Exercise brief:
Going down the data below, set down exactly the line with "Designing a minibinder against YjcF" and each line after it through the line with "Folding the sequences"; no other lines.

Given records:
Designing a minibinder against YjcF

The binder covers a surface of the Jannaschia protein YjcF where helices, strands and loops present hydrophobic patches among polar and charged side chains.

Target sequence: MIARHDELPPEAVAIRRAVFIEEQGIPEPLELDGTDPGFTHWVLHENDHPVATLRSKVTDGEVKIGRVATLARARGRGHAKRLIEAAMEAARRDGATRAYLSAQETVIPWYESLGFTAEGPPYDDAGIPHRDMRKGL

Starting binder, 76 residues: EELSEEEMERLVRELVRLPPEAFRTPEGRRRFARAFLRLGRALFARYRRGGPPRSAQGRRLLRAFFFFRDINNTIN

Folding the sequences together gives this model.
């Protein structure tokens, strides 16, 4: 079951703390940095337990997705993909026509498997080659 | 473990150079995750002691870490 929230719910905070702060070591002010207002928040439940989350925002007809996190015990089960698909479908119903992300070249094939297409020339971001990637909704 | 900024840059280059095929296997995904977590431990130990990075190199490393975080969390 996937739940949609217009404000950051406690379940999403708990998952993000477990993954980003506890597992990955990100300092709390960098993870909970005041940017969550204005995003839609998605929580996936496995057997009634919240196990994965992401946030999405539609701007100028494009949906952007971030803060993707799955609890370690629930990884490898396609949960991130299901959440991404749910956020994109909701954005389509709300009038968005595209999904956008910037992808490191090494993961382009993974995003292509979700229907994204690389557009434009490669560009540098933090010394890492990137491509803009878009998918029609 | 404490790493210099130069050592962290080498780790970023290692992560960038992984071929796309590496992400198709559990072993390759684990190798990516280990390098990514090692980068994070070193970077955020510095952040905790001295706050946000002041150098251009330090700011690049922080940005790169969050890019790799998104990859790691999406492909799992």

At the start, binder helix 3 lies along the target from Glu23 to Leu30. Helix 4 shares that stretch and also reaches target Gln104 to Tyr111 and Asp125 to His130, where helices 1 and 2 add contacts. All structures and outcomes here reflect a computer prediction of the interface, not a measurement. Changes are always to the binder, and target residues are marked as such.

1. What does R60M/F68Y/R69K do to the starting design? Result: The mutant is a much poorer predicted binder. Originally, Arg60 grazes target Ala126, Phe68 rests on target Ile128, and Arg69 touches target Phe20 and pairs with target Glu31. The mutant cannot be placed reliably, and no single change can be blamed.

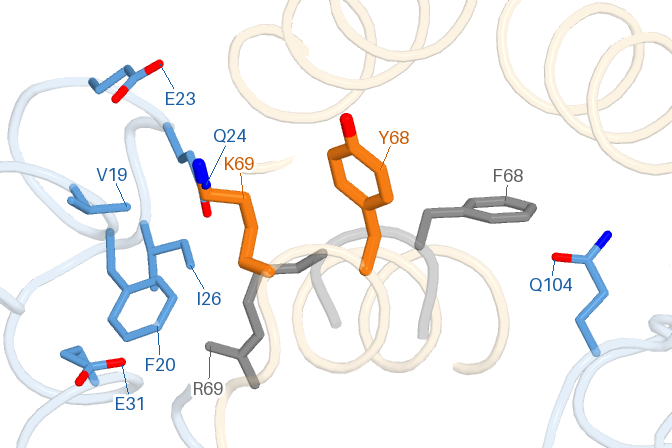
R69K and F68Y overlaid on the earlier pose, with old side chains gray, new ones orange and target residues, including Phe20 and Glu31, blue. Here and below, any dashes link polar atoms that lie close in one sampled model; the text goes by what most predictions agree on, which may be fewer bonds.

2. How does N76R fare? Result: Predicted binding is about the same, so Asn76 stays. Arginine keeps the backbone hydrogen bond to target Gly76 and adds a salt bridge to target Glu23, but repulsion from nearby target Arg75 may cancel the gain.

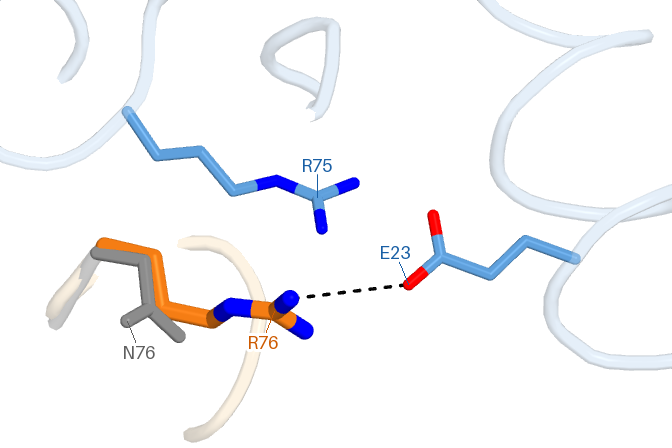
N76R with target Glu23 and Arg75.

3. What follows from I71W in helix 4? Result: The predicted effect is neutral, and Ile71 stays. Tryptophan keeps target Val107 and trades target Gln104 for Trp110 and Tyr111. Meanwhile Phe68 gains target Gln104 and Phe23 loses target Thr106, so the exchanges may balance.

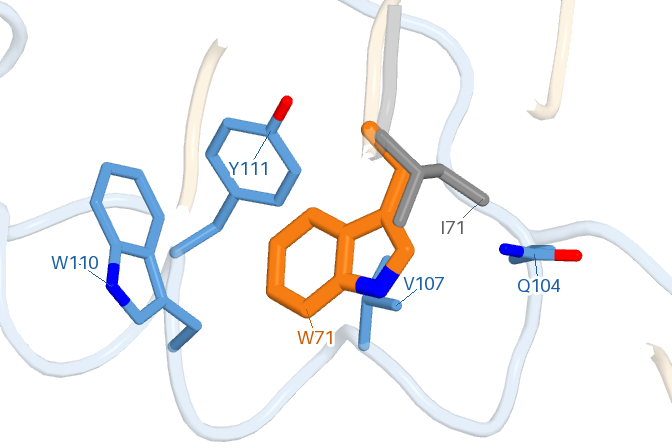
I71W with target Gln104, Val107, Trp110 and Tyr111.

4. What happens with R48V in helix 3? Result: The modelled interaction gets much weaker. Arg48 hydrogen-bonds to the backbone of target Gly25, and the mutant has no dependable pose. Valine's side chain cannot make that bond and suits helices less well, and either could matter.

---

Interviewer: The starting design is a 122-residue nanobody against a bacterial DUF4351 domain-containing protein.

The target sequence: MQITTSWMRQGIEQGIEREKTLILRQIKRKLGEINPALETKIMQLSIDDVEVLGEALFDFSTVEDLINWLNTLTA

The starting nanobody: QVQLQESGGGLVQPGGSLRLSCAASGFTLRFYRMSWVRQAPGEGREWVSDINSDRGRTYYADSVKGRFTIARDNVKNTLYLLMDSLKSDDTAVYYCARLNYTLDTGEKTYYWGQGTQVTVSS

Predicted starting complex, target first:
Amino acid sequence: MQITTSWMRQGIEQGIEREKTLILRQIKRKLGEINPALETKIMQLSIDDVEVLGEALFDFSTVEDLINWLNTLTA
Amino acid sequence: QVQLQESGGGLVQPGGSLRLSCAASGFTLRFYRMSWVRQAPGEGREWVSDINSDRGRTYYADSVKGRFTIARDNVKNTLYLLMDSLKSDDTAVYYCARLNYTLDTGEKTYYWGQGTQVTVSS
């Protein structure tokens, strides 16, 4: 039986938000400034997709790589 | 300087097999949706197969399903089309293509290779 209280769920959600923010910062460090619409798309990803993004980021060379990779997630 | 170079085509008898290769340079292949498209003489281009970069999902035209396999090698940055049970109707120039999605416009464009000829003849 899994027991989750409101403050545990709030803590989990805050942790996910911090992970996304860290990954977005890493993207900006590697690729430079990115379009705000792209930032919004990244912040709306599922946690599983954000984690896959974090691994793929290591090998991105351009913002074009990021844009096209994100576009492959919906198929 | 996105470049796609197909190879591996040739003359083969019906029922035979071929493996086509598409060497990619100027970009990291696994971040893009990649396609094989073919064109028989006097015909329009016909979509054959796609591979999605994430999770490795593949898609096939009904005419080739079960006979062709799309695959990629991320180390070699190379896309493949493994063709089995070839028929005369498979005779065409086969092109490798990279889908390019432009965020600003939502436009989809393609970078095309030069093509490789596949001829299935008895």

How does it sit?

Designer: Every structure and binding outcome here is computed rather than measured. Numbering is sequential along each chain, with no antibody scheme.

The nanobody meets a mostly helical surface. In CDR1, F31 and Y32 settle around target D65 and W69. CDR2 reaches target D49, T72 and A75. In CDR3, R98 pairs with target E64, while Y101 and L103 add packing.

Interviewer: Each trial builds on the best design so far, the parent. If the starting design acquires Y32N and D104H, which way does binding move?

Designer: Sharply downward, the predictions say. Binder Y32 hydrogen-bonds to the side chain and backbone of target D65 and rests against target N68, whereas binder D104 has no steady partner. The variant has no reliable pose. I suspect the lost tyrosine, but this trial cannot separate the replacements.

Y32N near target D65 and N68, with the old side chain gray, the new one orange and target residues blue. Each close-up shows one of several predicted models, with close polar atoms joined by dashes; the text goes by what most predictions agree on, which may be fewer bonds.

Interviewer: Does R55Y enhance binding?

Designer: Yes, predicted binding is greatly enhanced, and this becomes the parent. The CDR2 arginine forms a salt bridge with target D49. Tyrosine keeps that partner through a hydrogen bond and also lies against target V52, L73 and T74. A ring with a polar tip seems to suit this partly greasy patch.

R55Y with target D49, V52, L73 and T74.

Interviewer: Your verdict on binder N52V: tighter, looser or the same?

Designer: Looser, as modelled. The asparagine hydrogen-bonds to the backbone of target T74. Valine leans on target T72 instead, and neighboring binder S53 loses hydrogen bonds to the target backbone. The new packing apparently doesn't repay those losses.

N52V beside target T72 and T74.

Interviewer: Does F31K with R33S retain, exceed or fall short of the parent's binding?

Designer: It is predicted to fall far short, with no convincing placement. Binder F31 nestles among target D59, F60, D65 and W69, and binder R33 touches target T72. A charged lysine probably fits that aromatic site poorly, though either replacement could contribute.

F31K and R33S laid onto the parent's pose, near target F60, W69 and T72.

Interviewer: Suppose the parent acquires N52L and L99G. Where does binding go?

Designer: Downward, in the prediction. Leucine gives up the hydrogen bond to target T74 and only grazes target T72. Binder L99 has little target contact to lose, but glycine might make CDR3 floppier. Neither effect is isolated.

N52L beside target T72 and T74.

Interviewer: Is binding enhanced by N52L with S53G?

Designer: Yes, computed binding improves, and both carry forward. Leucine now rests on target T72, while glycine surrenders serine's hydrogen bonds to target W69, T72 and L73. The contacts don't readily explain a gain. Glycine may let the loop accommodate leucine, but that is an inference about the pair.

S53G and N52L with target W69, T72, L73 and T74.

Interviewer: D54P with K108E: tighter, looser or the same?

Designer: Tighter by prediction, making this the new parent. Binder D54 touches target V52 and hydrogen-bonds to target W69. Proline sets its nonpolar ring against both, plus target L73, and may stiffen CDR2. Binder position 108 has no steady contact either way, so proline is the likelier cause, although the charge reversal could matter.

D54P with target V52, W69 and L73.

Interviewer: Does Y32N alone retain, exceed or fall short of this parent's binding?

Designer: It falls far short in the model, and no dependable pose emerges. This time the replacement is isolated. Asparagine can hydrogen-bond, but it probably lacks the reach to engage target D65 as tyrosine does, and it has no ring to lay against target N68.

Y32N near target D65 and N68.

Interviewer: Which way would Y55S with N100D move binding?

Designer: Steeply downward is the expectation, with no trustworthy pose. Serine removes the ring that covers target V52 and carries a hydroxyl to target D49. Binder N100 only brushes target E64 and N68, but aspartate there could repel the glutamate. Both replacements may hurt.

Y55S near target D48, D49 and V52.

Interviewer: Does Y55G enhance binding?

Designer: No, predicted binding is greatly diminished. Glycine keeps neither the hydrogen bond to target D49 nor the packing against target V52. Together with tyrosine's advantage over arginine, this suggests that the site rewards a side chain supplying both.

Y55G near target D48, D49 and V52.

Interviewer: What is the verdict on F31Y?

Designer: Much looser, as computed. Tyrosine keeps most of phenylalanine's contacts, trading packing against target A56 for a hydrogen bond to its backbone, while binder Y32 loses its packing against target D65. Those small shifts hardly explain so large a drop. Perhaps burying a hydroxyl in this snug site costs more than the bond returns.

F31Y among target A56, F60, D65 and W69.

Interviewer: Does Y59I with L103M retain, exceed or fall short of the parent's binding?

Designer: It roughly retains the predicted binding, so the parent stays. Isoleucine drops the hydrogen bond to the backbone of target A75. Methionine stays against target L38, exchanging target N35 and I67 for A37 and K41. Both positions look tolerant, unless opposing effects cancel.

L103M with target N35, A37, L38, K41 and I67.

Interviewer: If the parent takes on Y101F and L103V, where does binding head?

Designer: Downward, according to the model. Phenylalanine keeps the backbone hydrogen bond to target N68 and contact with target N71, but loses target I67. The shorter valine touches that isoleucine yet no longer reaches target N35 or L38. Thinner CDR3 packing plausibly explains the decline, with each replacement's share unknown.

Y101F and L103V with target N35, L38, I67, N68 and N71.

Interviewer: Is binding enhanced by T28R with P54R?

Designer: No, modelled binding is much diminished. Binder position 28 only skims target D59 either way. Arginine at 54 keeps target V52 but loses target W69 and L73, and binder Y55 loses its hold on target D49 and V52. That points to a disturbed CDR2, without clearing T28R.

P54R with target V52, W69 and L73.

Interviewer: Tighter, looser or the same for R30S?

Answer box:
Designing a minibinder against YjcF

The binder covers a surface of the Jannaschia protein YjcF where helices, strands and loops present hydrophobic patches among polar and charged side chains.

Target sequence: MIARHDELPPEAVAIRRAVFIEEQGIPEPLELDGTDPGFTHWVLHENDHPVATLRSKVTDGEVKIGRVATLARARGRGHAKRLIEAAMEAARRDGATRAYLSAQETVIPWYESLGFTAEGPPYDDAGIPHRDMRKGL

Starting binder, 76 residues: EELSEEEMERLVRELVRLPPEAFRTPEGRRRFARAFLRLGRALFARYRRGGPPRSAQGRRLLRAFFFFRDINNTIN

Folding the sequences together gives this model.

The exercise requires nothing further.